Which lines of the data below hold "tryptophan"? Copy each of them.
::: Provided data :::
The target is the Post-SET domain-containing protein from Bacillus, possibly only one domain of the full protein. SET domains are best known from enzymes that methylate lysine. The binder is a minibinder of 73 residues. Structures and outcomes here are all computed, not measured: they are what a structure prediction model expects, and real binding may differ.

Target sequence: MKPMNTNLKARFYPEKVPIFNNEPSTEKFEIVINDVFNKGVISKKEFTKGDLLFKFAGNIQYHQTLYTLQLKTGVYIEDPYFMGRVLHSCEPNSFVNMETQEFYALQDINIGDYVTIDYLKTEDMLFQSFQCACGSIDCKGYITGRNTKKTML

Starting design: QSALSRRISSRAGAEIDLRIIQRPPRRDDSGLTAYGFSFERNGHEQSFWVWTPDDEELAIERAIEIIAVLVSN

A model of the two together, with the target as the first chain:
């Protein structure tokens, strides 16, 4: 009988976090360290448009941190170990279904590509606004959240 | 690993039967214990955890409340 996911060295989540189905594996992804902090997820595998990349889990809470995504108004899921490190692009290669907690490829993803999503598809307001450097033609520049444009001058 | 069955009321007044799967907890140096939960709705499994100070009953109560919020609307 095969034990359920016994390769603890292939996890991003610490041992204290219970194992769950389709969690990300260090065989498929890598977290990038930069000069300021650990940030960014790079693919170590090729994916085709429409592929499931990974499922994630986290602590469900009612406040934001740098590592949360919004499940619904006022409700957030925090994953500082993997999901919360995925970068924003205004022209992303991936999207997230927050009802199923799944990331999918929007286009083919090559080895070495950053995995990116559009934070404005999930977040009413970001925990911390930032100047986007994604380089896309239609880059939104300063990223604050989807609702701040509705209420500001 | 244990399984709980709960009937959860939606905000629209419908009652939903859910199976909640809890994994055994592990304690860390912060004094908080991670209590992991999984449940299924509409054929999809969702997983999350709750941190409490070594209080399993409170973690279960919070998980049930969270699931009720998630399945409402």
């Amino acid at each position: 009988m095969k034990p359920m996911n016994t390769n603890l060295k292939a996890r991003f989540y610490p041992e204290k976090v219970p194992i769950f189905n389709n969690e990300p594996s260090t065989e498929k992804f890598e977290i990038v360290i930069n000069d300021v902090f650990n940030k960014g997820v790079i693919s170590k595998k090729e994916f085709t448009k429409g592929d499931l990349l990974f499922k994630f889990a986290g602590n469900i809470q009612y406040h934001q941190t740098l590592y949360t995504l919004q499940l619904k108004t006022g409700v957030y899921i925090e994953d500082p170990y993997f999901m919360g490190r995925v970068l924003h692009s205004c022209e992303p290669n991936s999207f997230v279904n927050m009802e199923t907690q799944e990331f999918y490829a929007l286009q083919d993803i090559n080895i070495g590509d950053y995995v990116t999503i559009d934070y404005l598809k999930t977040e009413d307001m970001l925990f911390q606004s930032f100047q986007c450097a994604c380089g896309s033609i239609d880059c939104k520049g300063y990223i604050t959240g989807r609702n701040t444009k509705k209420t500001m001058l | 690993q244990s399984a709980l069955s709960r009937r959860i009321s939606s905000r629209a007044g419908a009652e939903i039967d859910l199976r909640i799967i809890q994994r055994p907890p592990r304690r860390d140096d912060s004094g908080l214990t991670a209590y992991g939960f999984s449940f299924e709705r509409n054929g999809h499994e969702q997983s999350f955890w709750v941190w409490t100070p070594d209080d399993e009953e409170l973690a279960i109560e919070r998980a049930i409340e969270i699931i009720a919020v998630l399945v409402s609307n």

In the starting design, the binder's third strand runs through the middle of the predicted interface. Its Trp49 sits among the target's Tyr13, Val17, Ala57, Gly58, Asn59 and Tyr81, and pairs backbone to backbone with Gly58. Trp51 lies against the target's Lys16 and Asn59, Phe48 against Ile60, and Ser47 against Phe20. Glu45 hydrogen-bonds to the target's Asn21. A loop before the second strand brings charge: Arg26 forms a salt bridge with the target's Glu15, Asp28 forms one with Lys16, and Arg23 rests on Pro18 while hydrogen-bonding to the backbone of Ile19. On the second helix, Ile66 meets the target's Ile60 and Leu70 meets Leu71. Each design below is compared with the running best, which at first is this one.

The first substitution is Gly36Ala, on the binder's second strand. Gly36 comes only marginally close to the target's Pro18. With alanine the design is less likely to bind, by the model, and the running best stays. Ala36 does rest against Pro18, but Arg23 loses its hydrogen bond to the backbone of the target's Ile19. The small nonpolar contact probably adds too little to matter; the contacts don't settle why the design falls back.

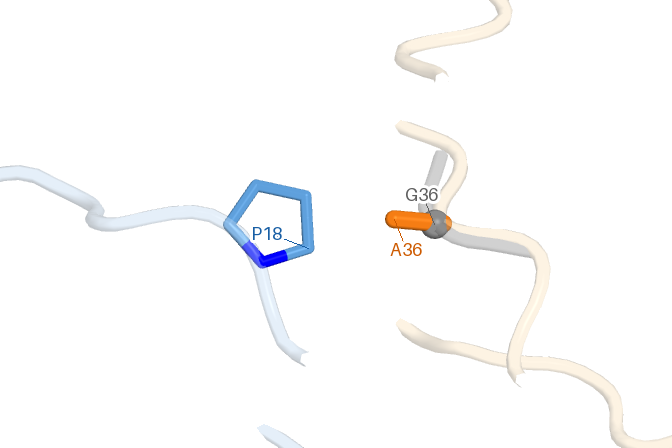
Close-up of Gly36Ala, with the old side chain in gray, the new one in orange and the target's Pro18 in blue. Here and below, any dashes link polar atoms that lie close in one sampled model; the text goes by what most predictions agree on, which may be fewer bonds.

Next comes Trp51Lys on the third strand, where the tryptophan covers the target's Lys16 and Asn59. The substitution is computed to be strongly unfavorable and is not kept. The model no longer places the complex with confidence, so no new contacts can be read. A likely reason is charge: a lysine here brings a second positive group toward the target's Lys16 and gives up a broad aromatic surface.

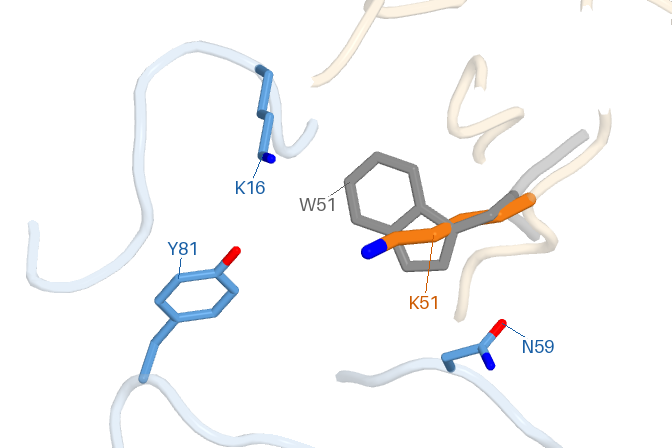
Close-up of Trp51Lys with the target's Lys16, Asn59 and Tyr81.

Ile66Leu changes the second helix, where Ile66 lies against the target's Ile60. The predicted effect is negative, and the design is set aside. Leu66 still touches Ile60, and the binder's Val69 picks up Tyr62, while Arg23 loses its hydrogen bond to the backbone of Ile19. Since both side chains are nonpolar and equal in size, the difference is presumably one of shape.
:::
::: Provided data :::
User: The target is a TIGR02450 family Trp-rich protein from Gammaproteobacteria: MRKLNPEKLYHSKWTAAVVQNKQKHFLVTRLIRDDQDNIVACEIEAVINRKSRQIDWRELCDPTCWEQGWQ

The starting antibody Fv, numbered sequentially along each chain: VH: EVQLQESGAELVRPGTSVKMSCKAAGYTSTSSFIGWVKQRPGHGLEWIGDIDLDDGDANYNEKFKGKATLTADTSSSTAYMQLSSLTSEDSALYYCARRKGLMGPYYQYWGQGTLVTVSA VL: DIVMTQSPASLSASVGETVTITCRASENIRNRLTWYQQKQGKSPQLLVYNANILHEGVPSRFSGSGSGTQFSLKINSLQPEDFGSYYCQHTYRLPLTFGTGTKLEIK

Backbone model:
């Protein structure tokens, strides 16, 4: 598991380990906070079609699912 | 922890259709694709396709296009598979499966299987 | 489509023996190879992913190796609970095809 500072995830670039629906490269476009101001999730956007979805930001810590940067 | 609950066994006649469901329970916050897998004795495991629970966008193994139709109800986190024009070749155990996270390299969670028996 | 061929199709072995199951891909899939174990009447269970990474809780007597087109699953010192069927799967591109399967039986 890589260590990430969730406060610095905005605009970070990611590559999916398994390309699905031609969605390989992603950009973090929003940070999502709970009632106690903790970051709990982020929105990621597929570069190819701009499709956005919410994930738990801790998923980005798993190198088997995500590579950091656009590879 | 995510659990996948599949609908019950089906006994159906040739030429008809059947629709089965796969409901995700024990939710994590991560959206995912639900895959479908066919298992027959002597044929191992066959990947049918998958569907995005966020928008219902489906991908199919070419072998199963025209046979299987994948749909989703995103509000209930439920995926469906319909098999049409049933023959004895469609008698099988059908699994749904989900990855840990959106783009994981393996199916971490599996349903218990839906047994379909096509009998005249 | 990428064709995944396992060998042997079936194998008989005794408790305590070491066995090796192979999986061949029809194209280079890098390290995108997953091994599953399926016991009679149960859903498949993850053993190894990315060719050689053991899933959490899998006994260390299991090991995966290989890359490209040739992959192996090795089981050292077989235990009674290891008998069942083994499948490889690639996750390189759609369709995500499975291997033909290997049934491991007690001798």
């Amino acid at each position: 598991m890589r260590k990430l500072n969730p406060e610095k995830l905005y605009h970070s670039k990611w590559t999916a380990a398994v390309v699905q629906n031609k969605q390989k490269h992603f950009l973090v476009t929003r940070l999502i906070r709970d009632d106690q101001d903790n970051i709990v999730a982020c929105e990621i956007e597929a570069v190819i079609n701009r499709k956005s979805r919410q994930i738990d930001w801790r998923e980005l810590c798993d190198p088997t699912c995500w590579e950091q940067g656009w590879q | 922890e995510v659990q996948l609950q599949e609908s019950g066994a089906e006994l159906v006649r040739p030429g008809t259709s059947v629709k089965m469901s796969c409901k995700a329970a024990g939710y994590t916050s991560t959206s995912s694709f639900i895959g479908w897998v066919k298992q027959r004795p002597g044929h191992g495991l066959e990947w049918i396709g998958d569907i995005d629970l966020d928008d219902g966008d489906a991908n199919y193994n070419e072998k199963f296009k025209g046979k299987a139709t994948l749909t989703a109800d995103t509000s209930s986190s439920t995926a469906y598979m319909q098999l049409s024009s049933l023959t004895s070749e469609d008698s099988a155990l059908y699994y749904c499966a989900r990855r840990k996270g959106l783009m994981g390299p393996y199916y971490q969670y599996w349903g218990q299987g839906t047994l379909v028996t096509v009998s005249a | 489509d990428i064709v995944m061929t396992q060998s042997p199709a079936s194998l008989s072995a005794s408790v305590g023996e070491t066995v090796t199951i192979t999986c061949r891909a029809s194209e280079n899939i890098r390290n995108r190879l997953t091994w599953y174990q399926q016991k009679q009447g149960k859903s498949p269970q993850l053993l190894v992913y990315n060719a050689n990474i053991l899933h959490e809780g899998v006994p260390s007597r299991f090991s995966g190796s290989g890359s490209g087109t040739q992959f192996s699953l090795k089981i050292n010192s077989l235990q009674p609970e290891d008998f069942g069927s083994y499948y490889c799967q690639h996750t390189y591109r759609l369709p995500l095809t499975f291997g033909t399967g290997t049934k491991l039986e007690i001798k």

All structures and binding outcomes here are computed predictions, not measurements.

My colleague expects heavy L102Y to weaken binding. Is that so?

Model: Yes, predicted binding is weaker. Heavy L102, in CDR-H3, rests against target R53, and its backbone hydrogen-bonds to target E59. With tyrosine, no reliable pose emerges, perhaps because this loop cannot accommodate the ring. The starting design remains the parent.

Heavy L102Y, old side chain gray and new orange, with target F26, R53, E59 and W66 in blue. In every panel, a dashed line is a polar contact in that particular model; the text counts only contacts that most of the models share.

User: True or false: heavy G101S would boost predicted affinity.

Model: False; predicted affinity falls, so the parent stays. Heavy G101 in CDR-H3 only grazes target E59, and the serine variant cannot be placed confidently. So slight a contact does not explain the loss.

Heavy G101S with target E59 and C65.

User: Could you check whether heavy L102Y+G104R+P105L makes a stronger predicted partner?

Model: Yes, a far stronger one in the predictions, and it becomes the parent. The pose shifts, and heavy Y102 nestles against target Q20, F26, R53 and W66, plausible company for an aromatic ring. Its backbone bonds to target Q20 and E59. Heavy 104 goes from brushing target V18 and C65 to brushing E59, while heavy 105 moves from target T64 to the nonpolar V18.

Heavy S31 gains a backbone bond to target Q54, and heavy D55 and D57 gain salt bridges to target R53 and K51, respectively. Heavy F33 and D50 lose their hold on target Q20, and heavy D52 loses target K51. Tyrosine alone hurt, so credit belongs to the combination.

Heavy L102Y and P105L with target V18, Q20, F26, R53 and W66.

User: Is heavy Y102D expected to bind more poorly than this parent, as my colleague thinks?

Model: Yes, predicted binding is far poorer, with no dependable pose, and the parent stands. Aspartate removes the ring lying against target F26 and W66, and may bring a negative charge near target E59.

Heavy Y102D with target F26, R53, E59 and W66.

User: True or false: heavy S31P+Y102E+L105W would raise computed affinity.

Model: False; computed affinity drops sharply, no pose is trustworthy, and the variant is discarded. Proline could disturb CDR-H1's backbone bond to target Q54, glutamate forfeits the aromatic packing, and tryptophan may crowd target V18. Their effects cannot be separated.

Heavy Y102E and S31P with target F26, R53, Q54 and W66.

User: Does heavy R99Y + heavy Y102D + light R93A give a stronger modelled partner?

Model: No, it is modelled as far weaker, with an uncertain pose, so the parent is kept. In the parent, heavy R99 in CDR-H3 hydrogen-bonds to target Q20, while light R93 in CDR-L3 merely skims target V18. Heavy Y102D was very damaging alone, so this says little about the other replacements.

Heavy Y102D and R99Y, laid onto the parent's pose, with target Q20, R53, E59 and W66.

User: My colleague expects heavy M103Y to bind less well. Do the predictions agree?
:::
Result for this exercise =
Next comes Trp51Lys on the third strand, where the tryptophan covers the target's Lys16 and Asn59. The substitution is computed to be strongly unfavorable and is not kept. The model no longer places the complex with confidence, so no new contacts can be read. A likely reason is charge: a lysine here brings a second positive group toward the target's Lys16 and gives up a broad aromatic surface.
Model: False; computed affinity drops sharply, no pose is trustworthy, and the variant is discarded. Proline could disturb CDR-H1's backbone bond to target Q54, glutamate forfeits the aromatic packing, and tryptophan may crowd target V18. Their effects cannot be separated.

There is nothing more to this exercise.